═════ Listed entries ═════
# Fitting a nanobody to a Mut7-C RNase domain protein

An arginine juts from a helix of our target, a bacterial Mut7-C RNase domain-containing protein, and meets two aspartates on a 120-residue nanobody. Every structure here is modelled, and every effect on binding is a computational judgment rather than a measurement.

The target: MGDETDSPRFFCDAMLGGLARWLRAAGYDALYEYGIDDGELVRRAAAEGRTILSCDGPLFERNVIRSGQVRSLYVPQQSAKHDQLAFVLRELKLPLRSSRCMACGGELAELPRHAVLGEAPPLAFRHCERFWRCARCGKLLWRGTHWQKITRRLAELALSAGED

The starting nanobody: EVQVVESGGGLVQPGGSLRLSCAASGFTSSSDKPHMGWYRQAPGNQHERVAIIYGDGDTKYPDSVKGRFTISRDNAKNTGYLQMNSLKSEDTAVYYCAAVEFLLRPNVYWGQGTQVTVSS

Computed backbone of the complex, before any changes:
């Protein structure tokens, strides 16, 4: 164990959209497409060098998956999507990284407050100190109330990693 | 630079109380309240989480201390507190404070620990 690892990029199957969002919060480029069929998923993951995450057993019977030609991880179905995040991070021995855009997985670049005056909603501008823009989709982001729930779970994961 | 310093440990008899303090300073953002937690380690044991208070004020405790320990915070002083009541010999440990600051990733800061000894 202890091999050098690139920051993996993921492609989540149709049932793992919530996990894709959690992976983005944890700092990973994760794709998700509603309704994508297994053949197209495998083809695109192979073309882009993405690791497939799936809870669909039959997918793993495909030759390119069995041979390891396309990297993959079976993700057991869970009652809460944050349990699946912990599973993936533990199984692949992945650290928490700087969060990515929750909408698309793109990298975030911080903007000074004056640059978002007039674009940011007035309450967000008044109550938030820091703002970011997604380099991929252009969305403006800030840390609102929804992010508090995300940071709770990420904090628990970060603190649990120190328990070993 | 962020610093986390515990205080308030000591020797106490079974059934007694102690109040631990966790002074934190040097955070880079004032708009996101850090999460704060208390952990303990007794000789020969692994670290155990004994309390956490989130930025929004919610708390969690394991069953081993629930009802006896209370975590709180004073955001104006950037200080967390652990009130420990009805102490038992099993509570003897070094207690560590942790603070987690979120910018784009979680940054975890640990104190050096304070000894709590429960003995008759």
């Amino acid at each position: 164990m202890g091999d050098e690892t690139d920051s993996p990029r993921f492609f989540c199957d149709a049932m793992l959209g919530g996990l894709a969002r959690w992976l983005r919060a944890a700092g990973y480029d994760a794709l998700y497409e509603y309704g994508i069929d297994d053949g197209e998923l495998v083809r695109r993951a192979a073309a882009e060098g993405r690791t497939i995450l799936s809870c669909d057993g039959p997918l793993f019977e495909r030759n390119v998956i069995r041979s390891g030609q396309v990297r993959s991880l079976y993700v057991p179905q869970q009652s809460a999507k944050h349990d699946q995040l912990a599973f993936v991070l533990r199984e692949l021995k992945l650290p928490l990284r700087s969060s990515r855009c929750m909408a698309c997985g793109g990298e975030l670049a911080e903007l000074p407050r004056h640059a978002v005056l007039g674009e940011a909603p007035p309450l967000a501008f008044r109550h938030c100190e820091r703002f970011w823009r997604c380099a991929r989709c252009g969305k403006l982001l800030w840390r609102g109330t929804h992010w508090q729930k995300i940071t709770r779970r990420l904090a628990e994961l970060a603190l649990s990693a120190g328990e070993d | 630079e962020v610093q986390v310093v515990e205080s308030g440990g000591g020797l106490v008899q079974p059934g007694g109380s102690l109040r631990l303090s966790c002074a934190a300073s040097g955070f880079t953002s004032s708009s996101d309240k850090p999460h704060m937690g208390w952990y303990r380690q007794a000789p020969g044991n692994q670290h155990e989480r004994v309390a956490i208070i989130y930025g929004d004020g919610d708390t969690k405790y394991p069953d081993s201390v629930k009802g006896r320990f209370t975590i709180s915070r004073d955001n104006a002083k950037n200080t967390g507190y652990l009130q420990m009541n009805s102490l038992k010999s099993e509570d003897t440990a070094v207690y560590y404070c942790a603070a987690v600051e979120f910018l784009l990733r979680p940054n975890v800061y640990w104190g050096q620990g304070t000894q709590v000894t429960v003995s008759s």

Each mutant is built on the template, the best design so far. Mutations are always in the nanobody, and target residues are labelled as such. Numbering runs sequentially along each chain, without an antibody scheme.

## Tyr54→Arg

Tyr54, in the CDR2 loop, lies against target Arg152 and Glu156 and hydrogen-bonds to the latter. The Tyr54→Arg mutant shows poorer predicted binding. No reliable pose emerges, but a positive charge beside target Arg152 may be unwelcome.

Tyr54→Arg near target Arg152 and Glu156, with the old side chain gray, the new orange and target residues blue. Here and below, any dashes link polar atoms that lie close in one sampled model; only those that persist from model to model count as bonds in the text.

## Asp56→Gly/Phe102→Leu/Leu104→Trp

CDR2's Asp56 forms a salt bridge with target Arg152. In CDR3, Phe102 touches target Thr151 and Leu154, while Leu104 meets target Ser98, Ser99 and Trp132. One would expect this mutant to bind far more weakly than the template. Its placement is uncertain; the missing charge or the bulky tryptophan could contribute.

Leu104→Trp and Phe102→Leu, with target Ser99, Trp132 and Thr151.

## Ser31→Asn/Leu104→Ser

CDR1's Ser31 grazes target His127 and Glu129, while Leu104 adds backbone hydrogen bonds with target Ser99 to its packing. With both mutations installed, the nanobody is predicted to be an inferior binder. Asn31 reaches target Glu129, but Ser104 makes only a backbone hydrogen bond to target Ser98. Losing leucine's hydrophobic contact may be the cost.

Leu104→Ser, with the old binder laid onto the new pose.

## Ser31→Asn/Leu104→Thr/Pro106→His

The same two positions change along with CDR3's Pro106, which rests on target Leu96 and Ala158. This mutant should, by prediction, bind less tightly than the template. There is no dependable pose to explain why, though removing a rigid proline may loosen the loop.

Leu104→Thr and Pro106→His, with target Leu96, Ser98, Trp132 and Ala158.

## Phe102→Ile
═════
● **Assignment**
Please reproduce each entry above exactly as it reads.

● **Problem solution**
# Fitting a nanobody to a Mut7-C RNase domain protein

An arginine juts from a helix of our target, a bacterial Mut7-C RNase domain-containing protein, and meets two aspartates on a 120-residue nanobody. Every structure here is modelled, and every effect on binding is a computational judgment rather than a measurement.

The target: MGDETDSPRFFCDAMLGGLARWLRAAGYDALYEYGIDDGELVRRAAAEGRTILSCDGPLFERNVIRSGQVRSLYVPQQSAKHDQLAFVLRELKLPLRSSRCMACGGELAELPRHAVLGEAPPLAFRHCERFWRCARCGKLLWRGTHWQKITRRLAELALSAGED

The starting nanobody: EVQVVESGGGLVQPGGSLRLSCAASGFTSSSDKPHMGWYRQAPGNQHERVAIIYGDGDTKYPDSVKGRFTISRDNAKNTGYLQMNSLKSEDTAVYYCAAVEFLLRPNVYWGQGTQVTVSS

Computed backbone of the complex, before any changes:
């Protein structure tokens, strides 16, 4: 164990959209497409060098998956999507990284407050100190109330990693 | 630079109380309240989480201390507190404070620990 690892990029199957969002919060480029069929998923993951995450057993019977030609991880179905995040991070021995855009997985670049005056909603501008823009989709982001729930779970994961 | 310093440990008899303090300073953002937690380690044991208070004020405790320990915070002083009541010999440990600051990733800061000894 202890091999050098690139920051993996993921492609989540149709049932793992919530996990894709959690992976983005944890700092990973994760794709998700509603309704994508297994053949197209495998083809695109192979073309882009993405690791497939799936809870669909039959997918793993495909030759390119069995041979390891396309990297993959079976993700057991869970009652809460944050349990699946912990599973993936533990199984692949992945650290928490700087969060990515929750909408698309793109990298975030911080903007000074004056640059978002007039674009940011007035309450967000008044109550938030820091703002970011997604380099991929252009969305403006800030840390609102929804992010508090995300940071709770990420904090628990970060603190649990120190328990070993 | 962020610093986390515990205080308030000591020797106490079974059934007694102690109040631990966790002074934190040097955070880079004032708009996101850090999460704060208390952990303990007794000789020969692994670290155990004994309390956490989130930025929004919610708390969690394991069953081993629930009802006896209370975590709180004073955001104006950037200080967390652990009130420990009805102490038992099993509570003897070094207690560590942790603070987690979120910018784009979680940054975890640990104190050096304070000894709590429960003995008759």
């Amino acid at each position: 164990m202890g091999d050098e690892t690139d920051s993996p990029r993921f492609f989540c199957d149709a049932m793992l959209g919530g996990l894709a969002r959690w992976l983005r919060a944890a700092g990973y480029d994760a794709l998700y497409e509603y309704g994508i069929d297994d053949g197209e998923l495998v083809r695109r993951a192979a073309a882009e060098g993405r690791t497939i995450l799936s809870c669909d057993g039959p997918l793993f019977e495909r030759n390119v998956i069995r041979s390891g030609q396309v990297r993959s991880l079976y993700v057991p179905q869970q009652s809460a999507k944050h349990d699946q995040l912990a599973f993936v991070l533990r199984e692949l021995k992945l650290p928490l990284r700087s969060s990515r855009c929750m909408a698309c997985g793109g990298e975030l670049a911080e903007l000074p407050r004056h640059a978002v005056l007039g674009e940011a909603p007035p309450l967000a501008f008044r109550h938030c100190e820091r703002f970011w823009r997604c380099a991929r989709c252009g969305k403006l982001l800030w840390r609102g109330t929804h992010w508090q729930k995300i940071t709770r779970r990420l904090a628990e994961l970060a603190l649990s990693a120190g328990e070993d | 630079e962020v610093q986390v310093v515990e205080s308030g440990g000591g020797l106490v008899q079974p059934g007694g109380s102690l109040r631990l303090s966790c002074a934190a300073s040097g955070f880079t953002s004032s708009s996101d309240k850090p999460h704060m937690g208390w952990y303990r380690q007794a000789p020969g044991n692994q670290h155990e989480r004994v309390a956490i208070i989130y930025g929004d004020g919610d708390t969690k405790y394991p069953d081993s201390v629930k009802g006896r320990f209370t975590i709180s915070r004073d955001n104006a002083k950037n200080t967390g507190y652990l009130q420990m009541n009805s102490l038992k010999s099993e509570d003897t440990a070094v207690y560590y404070c942790a603070a987690v600051e979120f910018l784009l990733r979680p940054n975890v800061y640990w104190g050096q620990g304070t000894q709590v000894t429960v003995s008759s």

Each mutant is built on the template, the best design so far. Mutations are always in the nanobody, and target residues are labelled as such. Numbering runs sequentially along each chain, without an antibody scheme.

## Tyr54→Arg

Tyr54, in the CDR2 loop, lies against target Arg152 and Glu156 and hydrogen-bonds to the latter. The Tyr54→Arg mutant shows poorer predicted binding. No reliable pose emerges, but a positive charge beside target Arg152 may be unwelcome.

Tyr54→Arg near target Arg152 and Glu156, with the old side chain gray, the new orange and target residues blue. Here and below, any dashes link polar atoms that lie close in one sampled model; only those that persist from model to model count as bonds in the text.

## Asp56→Gly/Phe102→Leu/Leu104→Trp

CDR2's Asp56 forms a salt bridge with target Arg152. In CDR3, Phe102 touches target Thr151 and Leu154, while Leu104 meets target Ser98, Ser99 and Trp132. One would expect this mutant to bind far more weakly than the template. Its placement is uncertain; the missing charge or the bulky tryptophan could contribute.

Leu104→Trp and Phe102→Leu, with target Ser99, Trp132 and Thr151.

## Ser31→Asn/Leu104→Ser

CDR1's Ser31 grazes target His127 and Glu129, while Leu104 adds backbone hydrogen bonds with target Ser99 to its packing. With both mutations installed, the nanobody is predicted to be an inferior binder. Asn31 reaches target Glu129, but Ser104 makes only a backbone hydrogen bond to target Ser98. Losing leucine's hydrophobic contact may be the cost.

Leu104→Ser, with the old binder laid onto the new pose.

## Ser31→Asn/Leu104→Thr/Pro106→His

The same two positions change along with CDR3's Pro106, which rests on target Leu96 and Ala158. This mutant should, by prediction, bind less tightly than the template. There is no dependable pose to explain why, though removing a rigid proline may loosen the loop.

Leu104→Thr and Pro106→His, with target Leu96, Ser98, Trp132 and Ala158.

## Phe102→Ile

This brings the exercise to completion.